Task statement
Could you repeat the records shown below exactly as written?

Start of Block

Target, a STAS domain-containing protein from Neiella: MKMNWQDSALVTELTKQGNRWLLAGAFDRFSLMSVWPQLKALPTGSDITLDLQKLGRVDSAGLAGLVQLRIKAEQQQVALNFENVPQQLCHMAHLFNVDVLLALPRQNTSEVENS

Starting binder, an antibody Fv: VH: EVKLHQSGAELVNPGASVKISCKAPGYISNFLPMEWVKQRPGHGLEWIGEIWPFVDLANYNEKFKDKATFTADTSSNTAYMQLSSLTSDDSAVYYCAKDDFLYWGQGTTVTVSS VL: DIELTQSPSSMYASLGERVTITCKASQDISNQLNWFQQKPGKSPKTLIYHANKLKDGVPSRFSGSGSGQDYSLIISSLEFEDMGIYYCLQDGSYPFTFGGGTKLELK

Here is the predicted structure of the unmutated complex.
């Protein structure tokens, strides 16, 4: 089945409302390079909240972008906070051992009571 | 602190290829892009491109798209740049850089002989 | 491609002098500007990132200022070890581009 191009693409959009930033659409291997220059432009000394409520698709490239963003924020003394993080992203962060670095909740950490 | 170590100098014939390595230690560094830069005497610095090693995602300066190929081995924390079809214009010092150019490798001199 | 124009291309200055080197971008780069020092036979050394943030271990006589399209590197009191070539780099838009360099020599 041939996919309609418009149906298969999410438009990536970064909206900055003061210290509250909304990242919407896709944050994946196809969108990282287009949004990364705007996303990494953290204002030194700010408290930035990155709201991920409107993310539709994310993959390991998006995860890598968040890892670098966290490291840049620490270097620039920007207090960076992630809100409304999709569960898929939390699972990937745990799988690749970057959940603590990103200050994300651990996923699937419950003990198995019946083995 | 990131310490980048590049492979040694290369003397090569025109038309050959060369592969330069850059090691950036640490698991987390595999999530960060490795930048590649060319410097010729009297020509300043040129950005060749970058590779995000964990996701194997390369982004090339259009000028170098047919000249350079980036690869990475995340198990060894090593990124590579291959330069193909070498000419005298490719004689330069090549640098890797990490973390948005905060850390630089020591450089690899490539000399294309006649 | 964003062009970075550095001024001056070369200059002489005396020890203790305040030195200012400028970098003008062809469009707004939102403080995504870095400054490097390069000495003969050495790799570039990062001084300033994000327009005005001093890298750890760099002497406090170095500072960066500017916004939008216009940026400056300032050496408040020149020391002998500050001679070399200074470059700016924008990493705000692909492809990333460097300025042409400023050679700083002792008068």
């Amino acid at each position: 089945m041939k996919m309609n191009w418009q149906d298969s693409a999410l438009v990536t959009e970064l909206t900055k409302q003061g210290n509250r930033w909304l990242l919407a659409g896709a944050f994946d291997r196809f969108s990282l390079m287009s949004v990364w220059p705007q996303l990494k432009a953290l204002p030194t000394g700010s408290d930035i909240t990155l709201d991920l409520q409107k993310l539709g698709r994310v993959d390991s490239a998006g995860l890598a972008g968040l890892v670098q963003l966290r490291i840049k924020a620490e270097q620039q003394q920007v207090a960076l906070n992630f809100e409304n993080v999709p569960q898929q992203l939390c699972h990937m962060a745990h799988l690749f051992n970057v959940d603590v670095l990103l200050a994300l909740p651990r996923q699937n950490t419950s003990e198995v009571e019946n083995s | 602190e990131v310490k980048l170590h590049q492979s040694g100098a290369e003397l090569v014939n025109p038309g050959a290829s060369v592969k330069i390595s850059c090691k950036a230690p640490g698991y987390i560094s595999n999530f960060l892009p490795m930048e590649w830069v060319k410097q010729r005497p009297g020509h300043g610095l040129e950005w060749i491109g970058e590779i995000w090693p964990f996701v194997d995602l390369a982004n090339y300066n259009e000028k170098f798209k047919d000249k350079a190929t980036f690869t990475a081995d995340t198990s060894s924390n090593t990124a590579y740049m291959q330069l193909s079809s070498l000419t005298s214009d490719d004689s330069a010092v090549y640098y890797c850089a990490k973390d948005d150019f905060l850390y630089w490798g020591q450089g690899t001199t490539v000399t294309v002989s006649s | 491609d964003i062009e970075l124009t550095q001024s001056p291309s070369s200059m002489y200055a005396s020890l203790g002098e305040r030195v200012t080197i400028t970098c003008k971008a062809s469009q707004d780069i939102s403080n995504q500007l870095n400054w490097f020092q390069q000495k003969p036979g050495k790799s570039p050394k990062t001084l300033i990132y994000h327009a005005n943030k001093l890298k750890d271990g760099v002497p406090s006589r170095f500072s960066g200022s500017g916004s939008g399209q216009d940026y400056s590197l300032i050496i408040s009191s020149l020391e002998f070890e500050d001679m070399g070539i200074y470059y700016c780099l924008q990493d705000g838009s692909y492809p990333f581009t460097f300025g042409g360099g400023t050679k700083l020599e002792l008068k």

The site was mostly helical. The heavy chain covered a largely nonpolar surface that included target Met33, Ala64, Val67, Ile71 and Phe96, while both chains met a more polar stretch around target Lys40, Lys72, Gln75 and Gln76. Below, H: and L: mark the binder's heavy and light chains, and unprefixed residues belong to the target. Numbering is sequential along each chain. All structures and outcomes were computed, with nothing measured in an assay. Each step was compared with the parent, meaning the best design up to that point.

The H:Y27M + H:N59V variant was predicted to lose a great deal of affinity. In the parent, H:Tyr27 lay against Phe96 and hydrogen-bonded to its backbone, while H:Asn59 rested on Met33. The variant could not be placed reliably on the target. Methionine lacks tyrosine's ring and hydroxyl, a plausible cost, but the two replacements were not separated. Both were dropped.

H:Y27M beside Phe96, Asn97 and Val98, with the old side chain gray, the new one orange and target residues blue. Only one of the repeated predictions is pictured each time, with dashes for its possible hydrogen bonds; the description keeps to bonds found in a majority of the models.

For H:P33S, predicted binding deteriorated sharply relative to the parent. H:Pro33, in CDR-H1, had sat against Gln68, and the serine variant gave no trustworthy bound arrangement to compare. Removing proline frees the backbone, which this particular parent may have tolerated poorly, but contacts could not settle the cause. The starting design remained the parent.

End of Block

Your response
Target, a STAS domain-containing protein from Neiella: MKMNWQDSALVTELTKQGNRWLLAGAFDRFSLMSVWPQLKALPTGSDITLDLQKLGRVDSAGLAGLVQLRIKAEQQQVALNFENVPQQLCHMAHLFNVDVLLALPRQNTSEVENS

Starting binder, an antibody Fv: VH: EVKLHQSGAELVNPGASVKISCKAPGYISNFLPMEWVKQRPGHGLEWIGEIWPFVDLANYNEKFKDKATFTADTSSNTAYMQLSSLTSDDSAVYYCAKDDFLYWGQGTTVTVSS VL: DIELTQSPSSMYASLGERVTITCKASQDISNQLNWFQQKPGKSPKTLIYHANKLKDGVPSRFSGSGSGQDYSLIISSLEFEDMGIYYCLQDGSYPFTFGGGTKLELK

Here is the predicted structure of the unmutated complex.
């Protein structure tokens, strides 16, 4: 089945409302390079909240972008906070051992009571 | 602190290829892009491109798209740049850089002989 | 491609002098500007990132200022070890581009 191009693409959009930033659409291997220059432009000394409520698709490239963003924020003394993080992203962060670095909740950490 | 170590100098014939390595230690560094830069005497610095090693995602300066190929081995924390079809214009010092150019490798001199 | 124009291309200055080197971008780069020092036979050394943030271990006589399209590197009191070539780099838009360099020599 041939996919309609418009149906298969999410438009990536970064909206900055003061210290509250909304990242919407896709944050994946196809969108990282287009949004990364705007996303990494953290204002030194700010408290930035990155709201991920409107993310539709994310993959390991998006995860890598968040890892670098966290490291840049620490270097620039920007207090960076992630809100409304999709569960898929939390699972990937745990799988690749970057959940603590990103200050994300651990996923699937419950003990198995019946083995 | 990131310490980048590049492979040694290369003397090569025109038309050959060369592969330069850059090691950036640490698991987390595999999530960060490795930048590649060319410097010729009297020509300043040129950005060749970058590779995000964990996701194997390369982004090339259009000028170098047919000249350079980036690869990475995340198990060894090593990124590579291959330069193909070498000419005298490719004689330069090549640098890797990490973390948005905060850390630089020591450089690899490539000399294309006649 | 964003062009970075550095001024001056070369200059002489005396020890203790305040030195200012400028970098003008062809469009707004939102403080995504870095400054490097390069000495003969050495790799570039990062001084300033994000327009005005001093890298750890760099002497406090170095500072960066500017916004939008216009940026400056300032050496408040020149020391002998500050001679070399200074470059700016924008990493705000692909492809990333460097300025042409400023050679700083002792008068």
């Amino acid at each position: 089945m041939k996919m309609n191009w418009q149906d298969s693409a999410l438009v990536t959009e970064l909206t900055k409302q003061g210290n509250r930033w909304l990242l919407a659409g896709a944050f994946d291997r196809f969108s990282l390079m287009s949004v990364w220059p705007q996303l990494k432009a953290l204002p030194t000394g700010s408290d930035i909240t990155l709201d991920l409520q409107k993310l539709g698709r994310v993959d390991s490239a998006g995860l890598a972008g968040l890892v670098q963003l966290r490291i840049k924020a620490e270097q620039q003394q920007v207090a960076l906070n992630f809100e409304n993080v999709p569960q898929q992203l939390c699972h990937m962060a745990h799988l690749f051992n970057v959940d603590v670095l990103l200050a994300l909740p651990r996923q699937n950490t419950s003990e198995v009571e019946n083995s | 602190e990131v310490k980048l170590h590049q492979s040694g100098a290369e003397l090569v014939n025109p038309g050959a290829s060369v592969k330069i390595s850059c090691k950036a230690p640490g698991y987390i560094s595999n999530f960060l892009p490795m930048e590649w830069v060319k410097q010729r005497p009297g020509h300043g610095l040129e950005w060749i491109g970058e590779i995000w090693p964990f996701v194997d995602l390369a982004n090339y300066n259009e000028k170098f798209k047919d000249k350079a190929t980036f690869t990475a081995d995340t198990s060894s924390n090593t990124a590579y740049m291959q330069l193909s079809s070498l000419t005298s214009d490719d004689s330069a010092v090549y640098y890797c850089a990490k973390d948005d150019f905060l850390y630089w490798g020591q450089g690899t001199t490539v000399t294309v002989s006649s | 491609d964003i062009e970075l124009t550095q001024s001056p291309s070369s200059m002489y200055a005396s020890l203790g002098e305040r030195v200012t080197i400028t970098c003008k971008a062809s469009q707004d780069i939102s403080n995504q500007l870095n400054w490097f020092q390069q000495k003969p036979g050495k790799s570039p050394k990062t001084l300033i990132y994000h327009a005005n943030k001093l890298k750890d271990g760099v002497p406090s006589r170095f500072s960066g200022s500017g916004s939008g399209q216009d940026y400056s590197l300032i050496i408040s009191s020149l020391e002998f070890e500050d001679m070399g070539i200074y470059y700016c780099l924008q990493d705000g838009s692909y492809p990333f581009t460097f300025g042409g360099g400023t050679k700083l020599e002792l008068k």

The site was mostly helical. The heavy chain covered a largely nonpolar surface that included target Met33, Ala64, Val67, Ile71 and Phe96, while both chains met a more polar stretch around target Lys40, Lys72, Gln75 and Gln76. Below, H: and L: mark the binder's heavy and light chains, and unprefixed residues belong to the target. Numbering is sequential along each chain. All structures and outcomes were computed, with nothing measured in an assay. Each step was compared with the parent, meaning the best design up to that point.

The H:Y27M + H:N59V variant was predicted to lose a great deal of affinity. In the parent, H:Tyr27 lay against Phe96 and hydrogen-bonded to its backbone, while H:Asn59 rested on Met33. The variant could not be placed reliably on the target. Methionine lacks tyrosine's ring and hydroxyl, a plausible cost, but the two replacements were not separated. Both were dropped.

H:Y27M beside Phe96, Asn97 and Val98, with the old side chain gray, the new one orange and target residues blue. Only one of the repeated predictions is pictured each time, with dashes for its possible hydrogen bonds; the description keeps to bonds found in a majority of the models.

For H:P33S, predicted binding deteriorated sharply relative to the parent. H:Pro33, in CDR-H1, had sat against Gln68, and the serine variant gave no trustworthy bound arrangement to compare. Removing proline frees the backbone, which this particular parent may have tolerated poorly, but contacts could not settle the cause. The starting design remained the parent.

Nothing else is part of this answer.